“所以你把密信递给我,不是为了通报军情。”他忽然笑了,笑意未达眼底,“是为了逼我选边。”
莎拉坦然迎视:“海格默已无中立之地。当西奥登拔剑入城,整座大陆的棋手都必须亮出底牌——学邦若真想借尸还魂,必然趁乱往‘灵魂锚点’里埋钉子;而尹琴启若想以雷霆镇压,必先清剿所有可能呼应革命军的‘灵质共鸣源’。”她指尖微抬,指向窗外时钟塔尖顶在夜色中泛出的微光,“比如……那座刚竣工的塔。”
罗兰沉默良久,忽然抬手解开了领口第二颗纽扣。动作随意,却让莎拉瞳孔微缩——那是魔王卸下全部伪装的讯号。

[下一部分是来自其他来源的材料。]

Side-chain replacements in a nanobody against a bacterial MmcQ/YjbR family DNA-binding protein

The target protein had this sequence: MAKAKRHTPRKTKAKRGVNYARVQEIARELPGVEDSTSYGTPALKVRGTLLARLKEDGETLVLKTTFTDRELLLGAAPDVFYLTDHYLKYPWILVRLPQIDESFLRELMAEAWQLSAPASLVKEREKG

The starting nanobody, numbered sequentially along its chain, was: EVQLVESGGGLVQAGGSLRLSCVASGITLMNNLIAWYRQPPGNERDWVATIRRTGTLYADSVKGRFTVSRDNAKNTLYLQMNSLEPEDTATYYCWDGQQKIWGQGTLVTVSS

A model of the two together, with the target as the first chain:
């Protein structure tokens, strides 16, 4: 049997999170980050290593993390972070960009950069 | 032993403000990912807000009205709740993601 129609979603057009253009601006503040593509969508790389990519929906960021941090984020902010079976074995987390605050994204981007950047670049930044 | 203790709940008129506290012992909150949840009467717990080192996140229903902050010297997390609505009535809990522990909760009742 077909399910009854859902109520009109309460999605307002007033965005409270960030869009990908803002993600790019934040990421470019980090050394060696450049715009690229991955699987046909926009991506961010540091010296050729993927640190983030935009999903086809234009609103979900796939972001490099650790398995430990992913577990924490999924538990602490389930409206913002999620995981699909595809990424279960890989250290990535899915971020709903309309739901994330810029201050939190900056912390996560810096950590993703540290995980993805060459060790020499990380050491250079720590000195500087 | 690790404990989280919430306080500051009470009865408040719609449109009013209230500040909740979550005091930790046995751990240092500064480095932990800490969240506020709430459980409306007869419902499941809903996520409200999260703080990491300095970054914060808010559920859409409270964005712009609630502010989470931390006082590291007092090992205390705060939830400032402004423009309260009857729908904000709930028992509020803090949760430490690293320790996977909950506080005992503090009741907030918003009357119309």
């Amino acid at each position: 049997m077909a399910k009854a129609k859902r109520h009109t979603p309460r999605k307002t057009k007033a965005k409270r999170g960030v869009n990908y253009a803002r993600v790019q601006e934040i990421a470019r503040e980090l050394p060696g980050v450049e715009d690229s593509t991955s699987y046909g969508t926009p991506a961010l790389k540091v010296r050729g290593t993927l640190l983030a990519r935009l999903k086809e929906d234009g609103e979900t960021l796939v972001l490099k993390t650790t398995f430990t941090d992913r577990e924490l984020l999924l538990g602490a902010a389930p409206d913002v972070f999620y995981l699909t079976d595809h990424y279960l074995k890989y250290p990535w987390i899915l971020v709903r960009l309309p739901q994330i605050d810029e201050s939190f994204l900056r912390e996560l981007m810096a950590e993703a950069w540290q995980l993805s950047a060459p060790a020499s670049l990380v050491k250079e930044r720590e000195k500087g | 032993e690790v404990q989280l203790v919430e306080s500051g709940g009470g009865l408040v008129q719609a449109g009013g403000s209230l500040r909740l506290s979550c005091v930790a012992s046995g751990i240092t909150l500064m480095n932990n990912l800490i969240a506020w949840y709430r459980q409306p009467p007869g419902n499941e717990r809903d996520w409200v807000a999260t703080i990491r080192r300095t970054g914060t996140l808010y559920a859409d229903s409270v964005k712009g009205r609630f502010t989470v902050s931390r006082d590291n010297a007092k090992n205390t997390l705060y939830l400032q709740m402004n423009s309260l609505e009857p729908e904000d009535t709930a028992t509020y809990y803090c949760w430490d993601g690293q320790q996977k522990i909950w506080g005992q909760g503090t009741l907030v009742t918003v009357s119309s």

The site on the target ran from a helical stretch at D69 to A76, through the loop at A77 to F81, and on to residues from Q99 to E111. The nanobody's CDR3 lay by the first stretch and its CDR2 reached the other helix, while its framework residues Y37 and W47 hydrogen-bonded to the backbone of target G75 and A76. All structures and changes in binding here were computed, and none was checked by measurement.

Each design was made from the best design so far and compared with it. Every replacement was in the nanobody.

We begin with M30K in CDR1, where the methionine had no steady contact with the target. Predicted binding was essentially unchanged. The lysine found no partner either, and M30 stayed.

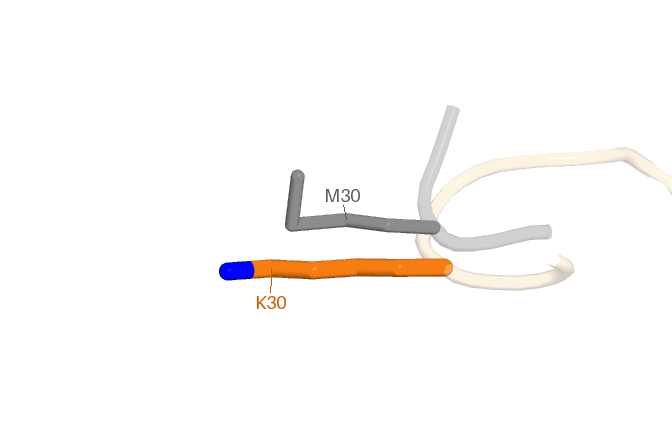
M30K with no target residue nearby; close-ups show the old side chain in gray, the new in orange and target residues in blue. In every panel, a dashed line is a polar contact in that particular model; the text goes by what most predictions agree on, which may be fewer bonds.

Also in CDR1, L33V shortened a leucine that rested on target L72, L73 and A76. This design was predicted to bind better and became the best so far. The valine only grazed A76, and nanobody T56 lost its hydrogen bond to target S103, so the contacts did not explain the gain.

“塔诺斯带去的枪,”他声音放得极轻,却字字如铁,“不是给西奥登的。”
莎拉睫毛轻颤:“……您打算让他杀尹琴启?”
“不。”罗兰摇头,指尖划过桌面,留下一道淡金色灵质轨迹,“我要他把枪,交到一个刚从奔流河尸堆里爬出来的孩子手上——那个孩子左手缺三根指头,右耳被烙铁烫穿,背上还缝着七道未拆线的刀口。他会用这把枪,在尹琴启踏入罗兰城教堂废墟的第三秒,打穿他左膝髌骨。”
莎拉呼吸微顿:“您……早就算准他会去那里?”
“教堂地下三百尺,埋着海格默第一座‘灵质共鸣阵’的主枢。”罗兰指尖金光骤敛,冷笑浮上唇角,“尹琴启以为自己在清剿叛军,其实只是在帮我们重启一座沉睡百年的战争机器。而那个孩子……”他顿了顿,目光投向窗外,“是帕德外奇家最后活着的血脉。米娅·帕德外奇的堂弟。”
莎拉终于动容,声音第一次有了温度:“您认识他?”
“不认识。”罗兰起身,踱至窗边,仰望时钟塔尖,“但我认识他背上那七道刀口——和当年割开我后颈皮肉的,是同一把匕首。”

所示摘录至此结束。